Tuesday, March 18, 2008

First Load

So after sitting in Tulsa for a few days I got a load out. The woman at the local dispatch window said when I asked "well, we got a short little 400 mile load." great, I said, I'll take it.
The load had come from Laredo (i.e. Mexico) and was headed to Ste. Genevieve, Missouri, a Mississippi river town south of St. Louis. It had been dropped in the Tulsa yard because the other driver needed to go home. It was a jumble of metal pieces, mostly I-beams painted grey and ladder sections with the sort of cages around them that are supposed to somehow increase their safety. They were painted a cheery yellow.
All of this was headed to a cement plant that was being built on the banks of the mighty Mississippi. I looked it up on line, it was going to be huge. One of the benefits of its position was that they had built a big harbor so that this cement they were making could be shipped down the river and around the world. Or wherever it is they send cement.
When I got there in the morning it was cold and grey and rainy. I got in line behind a number of other flatbeds and settled in for what I thought would be a long wait. Within a few minutes though a guy in a golfcart with knobbly offroad tires came up to my truck and motioned for m to follow him.
I did. Up a steep muddy road, the construction of which, in the surprisingly steep valleys that lead down to the river here, would have been a great undertaking in and of itself. Stacked all the way up along the length of the road were other parts. Down by the river the half constructed plant loomed in the greyness looking quite post-apocalyptic. It looked like this parts, leading a mile or more up the road that wound up the valley, might be parts of an extensive conveyor to bring some of the raw rock materials from their source to the plant. The whole thing was bizarre. A trip into a world I would never have seen otherwise. and I liked that, since it's really the reason i got into the business in the first place.

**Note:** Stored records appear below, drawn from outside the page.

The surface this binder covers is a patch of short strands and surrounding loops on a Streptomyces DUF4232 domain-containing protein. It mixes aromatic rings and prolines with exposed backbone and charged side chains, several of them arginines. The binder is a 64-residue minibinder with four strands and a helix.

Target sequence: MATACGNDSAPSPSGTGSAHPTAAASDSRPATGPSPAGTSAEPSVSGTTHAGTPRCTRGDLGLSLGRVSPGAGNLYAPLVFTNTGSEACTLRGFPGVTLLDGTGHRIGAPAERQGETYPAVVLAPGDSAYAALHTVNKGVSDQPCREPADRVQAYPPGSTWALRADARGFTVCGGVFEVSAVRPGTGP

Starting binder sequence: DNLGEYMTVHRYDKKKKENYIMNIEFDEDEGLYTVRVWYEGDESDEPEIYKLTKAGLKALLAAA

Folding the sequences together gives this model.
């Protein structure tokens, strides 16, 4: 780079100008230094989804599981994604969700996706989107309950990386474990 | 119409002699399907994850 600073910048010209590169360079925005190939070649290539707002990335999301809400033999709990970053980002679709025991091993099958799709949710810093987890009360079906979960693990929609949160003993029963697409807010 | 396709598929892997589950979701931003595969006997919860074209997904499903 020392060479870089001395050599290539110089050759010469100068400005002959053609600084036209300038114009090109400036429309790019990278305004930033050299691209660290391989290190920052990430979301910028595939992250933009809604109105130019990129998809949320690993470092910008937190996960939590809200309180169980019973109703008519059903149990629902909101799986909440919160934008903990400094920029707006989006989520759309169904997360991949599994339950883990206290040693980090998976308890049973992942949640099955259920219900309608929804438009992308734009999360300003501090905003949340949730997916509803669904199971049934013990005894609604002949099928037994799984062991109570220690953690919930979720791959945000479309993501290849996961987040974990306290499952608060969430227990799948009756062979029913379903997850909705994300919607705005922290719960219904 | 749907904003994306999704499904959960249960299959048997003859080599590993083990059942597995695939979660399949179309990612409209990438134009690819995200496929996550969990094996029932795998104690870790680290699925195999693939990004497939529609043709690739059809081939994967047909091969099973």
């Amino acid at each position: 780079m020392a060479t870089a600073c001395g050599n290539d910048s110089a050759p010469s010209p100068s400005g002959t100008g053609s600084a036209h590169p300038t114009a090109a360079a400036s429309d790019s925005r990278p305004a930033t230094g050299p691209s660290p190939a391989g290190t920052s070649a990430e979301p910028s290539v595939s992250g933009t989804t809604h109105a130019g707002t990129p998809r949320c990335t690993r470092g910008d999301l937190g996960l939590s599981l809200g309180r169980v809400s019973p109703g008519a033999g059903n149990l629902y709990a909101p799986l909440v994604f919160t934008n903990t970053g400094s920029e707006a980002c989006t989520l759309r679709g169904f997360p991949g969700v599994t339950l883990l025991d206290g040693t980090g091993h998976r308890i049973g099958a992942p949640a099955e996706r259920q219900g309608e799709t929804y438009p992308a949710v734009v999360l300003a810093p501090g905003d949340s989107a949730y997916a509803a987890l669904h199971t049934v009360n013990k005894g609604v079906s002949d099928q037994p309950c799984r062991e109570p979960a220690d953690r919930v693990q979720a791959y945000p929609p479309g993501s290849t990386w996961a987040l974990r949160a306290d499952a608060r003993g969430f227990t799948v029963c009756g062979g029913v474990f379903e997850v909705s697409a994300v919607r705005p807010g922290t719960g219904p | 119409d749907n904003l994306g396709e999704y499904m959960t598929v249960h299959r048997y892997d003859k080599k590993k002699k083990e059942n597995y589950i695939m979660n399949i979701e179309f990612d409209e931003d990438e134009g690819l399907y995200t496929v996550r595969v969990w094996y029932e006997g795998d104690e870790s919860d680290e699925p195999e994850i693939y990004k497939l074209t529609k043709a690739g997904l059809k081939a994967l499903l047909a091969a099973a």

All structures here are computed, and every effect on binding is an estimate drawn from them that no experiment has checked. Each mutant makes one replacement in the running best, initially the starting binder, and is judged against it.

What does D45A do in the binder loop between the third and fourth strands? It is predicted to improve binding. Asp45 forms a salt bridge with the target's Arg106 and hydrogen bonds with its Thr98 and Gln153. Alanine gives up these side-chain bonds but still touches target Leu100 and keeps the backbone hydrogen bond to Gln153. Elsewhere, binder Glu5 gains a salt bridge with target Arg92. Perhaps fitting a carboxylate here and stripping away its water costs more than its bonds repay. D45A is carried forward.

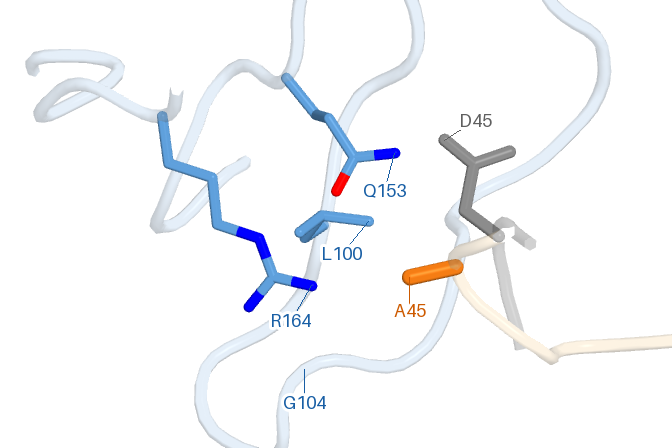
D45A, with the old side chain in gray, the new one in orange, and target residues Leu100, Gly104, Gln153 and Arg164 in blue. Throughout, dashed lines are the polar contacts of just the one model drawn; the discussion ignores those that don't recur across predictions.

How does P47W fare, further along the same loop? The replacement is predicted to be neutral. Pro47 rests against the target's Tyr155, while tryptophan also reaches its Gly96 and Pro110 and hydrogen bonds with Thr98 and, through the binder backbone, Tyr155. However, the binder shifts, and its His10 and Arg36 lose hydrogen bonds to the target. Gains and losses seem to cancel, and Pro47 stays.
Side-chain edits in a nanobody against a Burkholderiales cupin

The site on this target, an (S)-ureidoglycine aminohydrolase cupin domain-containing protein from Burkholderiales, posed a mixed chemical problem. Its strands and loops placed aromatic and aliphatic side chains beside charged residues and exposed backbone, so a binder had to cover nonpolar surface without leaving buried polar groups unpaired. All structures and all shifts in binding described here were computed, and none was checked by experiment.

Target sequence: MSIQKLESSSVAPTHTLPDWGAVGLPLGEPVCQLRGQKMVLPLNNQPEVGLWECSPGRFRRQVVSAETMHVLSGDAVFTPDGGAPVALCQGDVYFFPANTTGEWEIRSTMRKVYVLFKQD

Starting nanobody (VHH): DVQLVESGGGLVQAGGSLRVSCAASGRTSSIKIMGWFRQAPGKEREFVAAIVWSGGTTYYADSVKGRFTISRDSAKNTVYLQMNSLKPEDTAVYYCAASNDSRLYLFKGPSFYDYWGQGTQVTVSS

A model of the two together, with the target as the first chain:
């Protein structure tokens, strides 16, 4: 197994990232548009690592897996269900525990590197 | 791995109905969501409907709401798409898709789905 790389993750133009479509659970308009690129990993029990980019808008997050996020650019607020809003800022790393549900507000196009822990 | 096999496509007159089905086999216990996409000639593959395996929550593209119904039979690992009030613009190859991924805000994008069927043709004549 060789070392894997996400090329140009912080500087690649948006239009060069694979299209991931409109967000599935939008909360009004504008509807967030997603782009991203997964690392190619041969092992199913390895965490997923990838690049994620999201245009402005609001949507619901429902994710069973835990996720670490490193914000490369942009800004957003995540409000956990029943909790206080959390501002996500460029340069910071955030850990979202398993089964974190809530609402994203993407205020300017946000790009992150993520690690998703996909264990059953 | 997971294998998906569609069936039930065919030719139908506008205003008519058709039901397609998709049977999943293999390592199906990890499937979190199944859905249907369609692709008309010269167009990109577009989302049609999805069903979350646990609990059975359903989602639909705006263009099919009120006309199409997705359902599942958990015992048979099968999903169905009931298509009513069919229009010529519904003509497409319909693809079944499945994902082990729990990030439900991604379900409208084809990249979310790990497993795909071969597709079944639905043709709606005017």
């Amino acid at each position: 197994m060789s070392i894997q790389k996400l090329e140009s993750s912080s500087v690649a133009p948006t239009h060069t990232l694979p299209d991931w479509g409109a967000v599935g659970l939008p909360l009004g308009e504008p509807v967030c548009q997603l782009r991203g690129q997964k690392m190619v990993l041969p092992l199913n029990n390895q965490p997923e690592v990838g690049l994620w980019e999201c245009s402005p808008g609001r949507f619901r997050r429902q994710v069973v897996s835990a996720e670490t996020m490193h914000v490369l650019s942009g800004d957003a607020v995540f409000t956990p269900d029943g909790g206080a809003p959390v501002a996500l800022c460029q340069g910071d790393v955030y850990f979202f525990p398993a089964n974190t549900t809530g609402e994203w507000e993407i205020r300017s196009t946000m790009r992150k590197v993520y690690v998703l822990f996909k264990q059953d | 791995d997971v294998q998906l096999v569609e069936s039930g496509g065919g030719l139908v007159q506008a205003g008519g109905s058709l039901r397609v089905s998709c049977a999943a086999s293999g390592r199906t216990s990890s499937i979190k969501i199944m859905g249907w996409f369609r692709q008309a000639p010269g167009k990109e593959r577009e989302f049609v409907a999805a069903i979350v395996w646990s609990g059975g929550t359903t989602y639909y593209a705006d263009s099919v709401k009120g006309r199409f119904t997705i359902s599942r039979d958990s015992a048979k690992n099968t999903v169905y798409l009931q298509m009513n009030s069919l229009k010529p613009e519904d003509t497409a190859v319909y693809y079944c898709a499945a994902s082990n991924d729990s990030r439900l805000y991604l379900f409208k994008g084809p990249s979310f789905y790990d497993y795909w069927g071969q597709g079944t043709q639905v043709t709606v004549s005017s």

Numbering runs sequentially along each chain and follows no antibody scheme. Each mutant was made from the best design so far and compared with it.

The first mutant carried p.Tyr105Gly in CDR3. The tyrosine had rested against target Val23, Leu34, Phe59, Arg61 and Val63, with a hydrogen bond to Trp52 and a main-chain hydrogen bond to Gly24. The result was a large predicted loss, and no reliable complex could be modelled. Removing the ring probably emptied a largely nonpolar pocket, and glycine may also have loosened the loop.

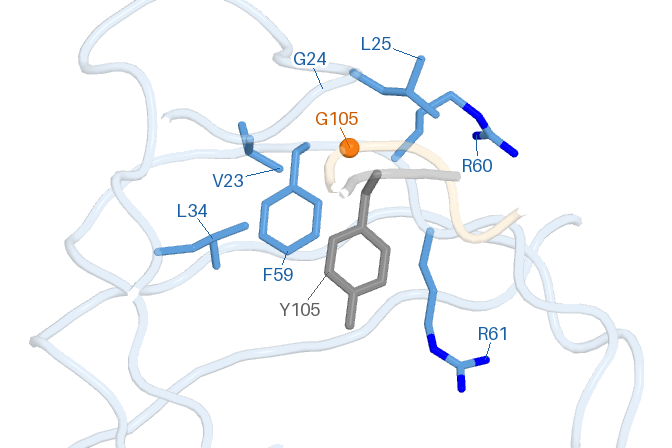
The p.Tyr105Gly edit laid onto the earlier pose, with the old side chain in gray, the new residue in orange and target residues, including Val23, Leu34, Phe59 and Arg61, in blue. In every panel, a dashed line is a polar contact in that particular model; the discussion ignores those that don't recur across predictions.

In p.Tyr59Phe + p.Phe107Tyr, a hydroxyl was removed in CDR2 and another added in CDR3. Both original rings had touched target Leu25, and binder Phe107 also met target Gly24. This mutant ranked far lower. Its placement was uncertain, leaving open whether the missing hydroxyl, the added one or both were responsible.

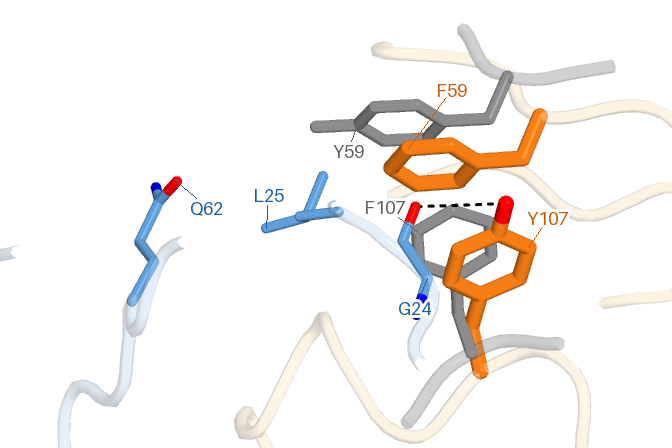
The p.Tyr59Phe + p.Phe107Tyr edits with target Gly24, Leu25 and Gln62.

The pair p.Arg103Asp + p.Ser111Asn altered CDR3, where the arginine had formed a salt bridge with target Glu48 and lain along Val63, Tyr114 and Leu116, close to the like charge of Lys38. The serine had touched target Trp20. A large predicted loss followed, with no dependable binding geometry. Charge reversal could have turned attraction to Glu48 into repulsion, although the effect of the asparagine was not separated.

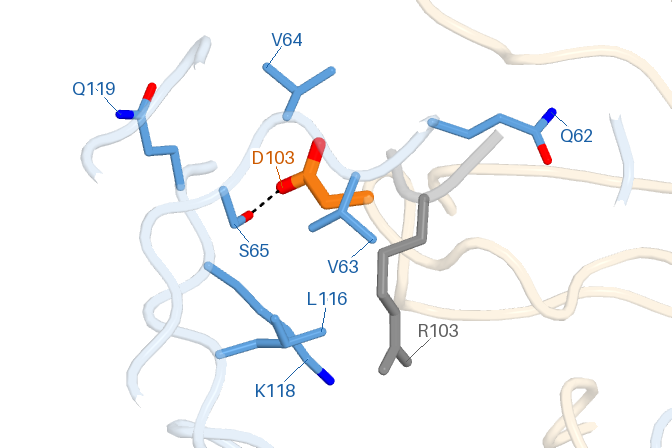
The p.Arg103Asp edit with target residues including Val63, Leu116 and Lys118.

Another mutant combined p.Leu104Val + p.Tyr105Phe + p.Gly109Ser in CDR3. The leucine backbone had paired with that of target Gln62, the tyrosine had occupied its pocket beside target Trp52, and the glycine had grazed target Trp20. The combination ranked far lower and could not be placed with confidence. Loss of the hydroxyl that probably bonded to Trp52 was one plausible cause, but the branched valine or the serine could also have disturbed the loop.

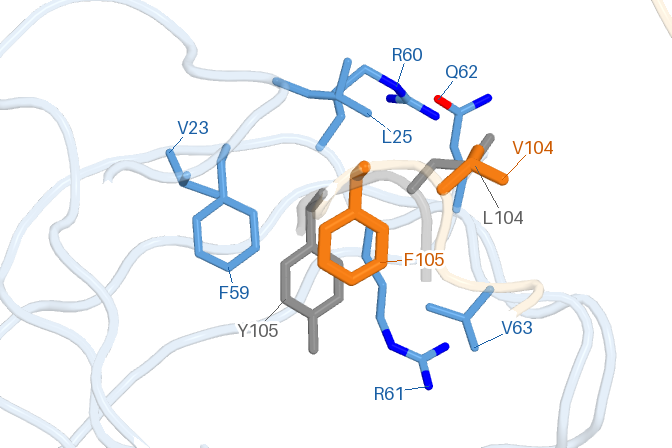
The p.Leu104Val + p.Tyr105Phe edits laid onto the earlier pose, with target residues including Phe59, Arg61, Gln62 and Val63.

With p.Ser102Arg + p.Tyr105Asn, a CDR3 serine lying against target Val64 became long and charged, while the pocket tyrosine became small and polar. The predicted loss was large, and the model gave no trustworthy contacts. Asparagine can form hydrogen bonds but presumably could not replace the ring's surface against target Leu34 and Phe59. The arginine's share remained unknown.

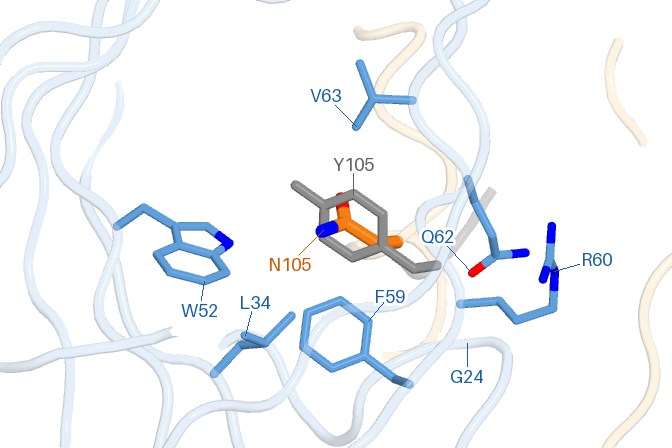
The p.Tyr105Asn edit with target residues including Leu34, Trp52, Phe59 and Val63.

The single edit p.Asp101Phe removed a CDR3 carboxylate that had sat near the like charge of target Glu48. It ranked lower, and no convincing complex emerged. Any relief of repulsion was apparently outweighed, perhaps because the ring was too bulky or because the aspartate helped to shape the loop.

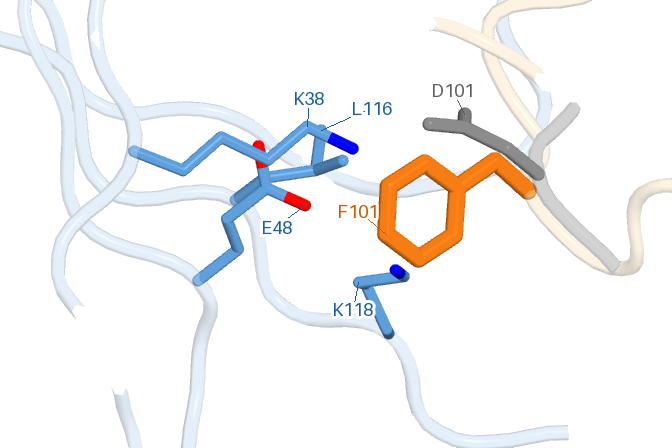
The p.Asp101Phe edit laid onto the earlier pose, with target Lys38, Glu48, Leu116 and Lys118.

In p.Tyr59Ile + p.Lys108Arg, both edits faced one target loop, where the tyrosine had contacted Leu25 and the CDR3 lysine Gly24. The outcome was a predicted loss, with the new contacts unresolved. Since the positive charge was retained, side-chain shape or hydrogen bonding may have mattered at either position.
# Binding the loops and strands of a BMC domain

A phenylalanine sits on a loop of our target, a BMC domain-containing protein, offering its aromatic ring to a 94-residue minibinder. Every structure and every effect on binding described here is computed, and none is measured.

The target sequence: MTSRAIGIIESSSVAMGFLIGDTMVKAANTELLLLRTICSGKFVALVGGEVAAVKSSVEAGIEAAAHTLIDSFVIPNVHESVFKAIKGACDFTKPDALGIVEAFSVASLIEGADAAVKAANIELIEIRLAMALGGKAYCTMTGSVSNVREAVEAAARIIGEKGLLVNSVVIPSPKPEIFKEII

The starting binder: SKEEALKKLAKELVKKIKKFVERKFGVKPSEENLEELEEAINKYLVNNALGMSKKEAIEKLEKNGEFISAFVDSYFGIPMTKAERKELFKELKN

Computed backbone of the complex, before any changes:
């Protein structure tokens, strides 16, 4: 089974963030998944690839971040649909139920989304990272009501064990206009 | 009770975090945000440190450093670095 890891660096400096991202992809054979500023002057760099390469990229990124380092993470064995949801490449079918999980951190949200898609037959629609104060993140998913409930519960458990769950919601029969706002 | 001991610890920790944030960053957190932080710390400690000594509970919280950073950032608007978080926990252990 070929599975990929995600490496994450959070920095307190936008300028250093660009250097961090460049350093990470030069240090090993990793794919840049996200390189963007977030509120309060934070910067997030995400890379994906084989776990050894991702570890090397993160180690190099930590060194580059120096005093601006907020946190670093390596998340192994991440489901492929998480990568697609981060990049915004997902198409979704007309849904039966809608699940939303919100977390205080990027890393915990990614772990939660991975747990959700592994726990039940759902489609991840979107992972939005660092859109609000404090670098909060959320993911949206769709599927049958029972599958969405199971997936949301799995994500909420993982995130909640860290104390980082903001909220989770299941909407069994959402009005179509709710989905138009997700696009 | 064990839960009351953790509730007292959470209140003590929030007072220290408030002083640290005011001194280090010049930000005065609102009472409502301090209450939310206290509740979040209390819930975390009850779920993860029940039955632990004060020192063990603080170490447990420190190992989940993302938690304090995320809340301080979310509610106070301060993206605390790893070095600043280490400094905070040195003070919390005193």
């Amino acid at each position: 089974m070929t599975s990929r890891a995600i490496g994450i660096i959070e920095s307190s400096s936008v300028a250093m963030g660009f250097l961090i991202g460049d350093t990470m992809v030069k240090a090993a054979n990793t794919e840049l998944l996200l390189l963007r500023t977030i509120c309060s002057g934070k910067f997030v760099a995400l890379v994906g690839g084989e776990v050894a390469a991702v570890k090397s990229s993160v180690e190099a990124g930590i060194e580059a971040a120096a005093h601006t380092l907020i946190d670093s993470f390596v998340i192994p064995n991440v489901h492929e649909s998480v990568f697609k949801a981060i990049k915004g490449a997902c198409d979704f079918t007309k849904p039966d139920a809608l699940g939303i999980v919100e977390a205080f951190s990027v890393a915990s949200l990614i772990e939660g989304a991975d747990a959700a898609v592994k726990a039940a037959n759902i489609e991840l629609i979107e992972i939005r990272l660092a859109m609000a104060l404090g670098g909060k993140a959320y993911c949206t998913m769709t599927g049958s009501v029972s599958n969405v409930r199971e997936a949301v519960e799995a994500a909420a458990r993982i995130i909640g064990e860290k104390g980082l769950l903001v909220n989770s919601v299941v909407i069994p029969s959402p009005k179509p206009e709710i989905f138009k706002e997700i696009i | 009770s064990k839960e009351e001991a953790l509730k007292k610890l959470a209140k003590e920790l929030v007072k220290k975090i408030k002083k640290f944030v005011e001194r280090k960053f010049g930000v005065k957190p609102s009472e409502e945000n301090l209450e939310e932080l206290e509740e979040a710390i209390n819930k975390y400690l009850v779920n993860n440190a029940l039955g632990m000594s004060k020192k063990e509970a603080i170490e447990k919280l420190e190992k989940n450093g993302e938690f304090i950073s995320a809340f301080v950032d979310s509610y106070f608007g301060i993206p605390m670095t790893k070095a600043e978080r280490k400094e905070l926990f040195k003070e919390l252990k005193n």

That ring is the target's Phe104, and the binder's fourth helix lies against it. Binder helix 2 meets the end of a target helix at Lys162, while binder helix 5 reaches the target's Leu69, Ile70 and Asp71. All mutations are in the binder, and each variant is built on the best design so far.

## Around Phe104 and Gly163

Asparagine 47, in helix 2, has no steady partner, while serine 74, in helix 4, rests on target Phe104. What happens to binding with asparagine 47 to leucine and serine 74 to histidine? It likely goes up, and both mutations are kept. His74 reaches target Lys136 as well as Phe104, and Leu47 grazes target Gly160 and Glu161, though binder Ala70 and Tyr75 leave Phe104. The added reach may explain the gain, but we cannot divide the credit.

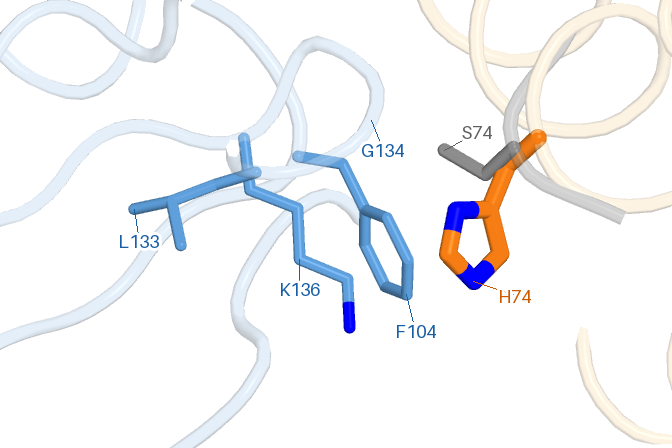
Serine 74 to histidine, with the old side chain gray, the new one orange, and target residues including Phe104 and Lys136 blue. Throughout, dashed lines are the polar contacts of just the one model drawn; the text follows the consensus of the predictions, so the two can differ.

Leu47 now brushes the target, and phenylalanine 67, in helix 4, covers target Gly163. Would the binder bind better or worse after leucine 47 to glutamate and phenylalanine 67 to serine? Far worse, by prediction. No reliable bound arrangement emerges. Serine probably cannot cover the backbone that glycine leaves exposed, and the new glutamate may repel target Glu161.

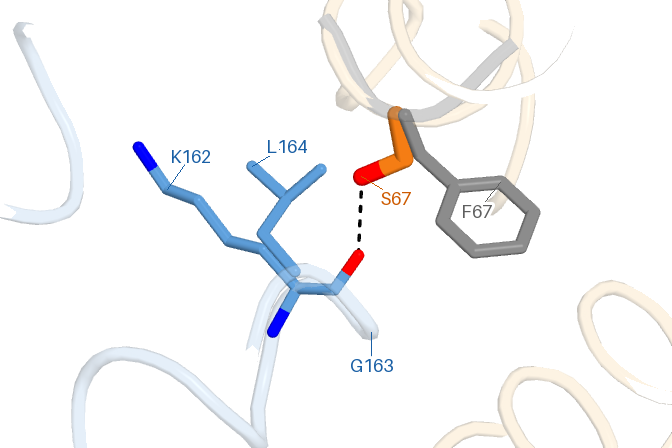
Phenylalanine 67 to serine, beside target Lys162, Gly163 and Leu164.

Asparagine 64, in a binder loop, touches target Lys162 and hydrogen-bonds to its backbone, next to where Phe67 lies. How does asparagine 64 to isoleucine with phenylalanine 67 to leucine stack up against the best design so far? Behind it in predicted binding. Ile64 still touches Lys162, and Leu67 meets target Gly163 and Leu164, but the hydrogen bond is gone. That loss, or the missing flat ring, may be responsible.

The cement plant looking east towards the river from the mud road.








The parts were unloaded. My straps and new shiny truck were covered in this thin pale mud. Basically a mud of ground up rock and water, like a shitty cement itself. Into the truck it comes on your feet and then dries and disintegrates into a fine dust that blows about and covers all the new shiny surfaces. What a bummer.
By the time I had my straps wound up I had another load, this one a pick up in Warrenton, Missouri and delivered to Glade Spring, Virginia, way down in the western tip, near Tennessee.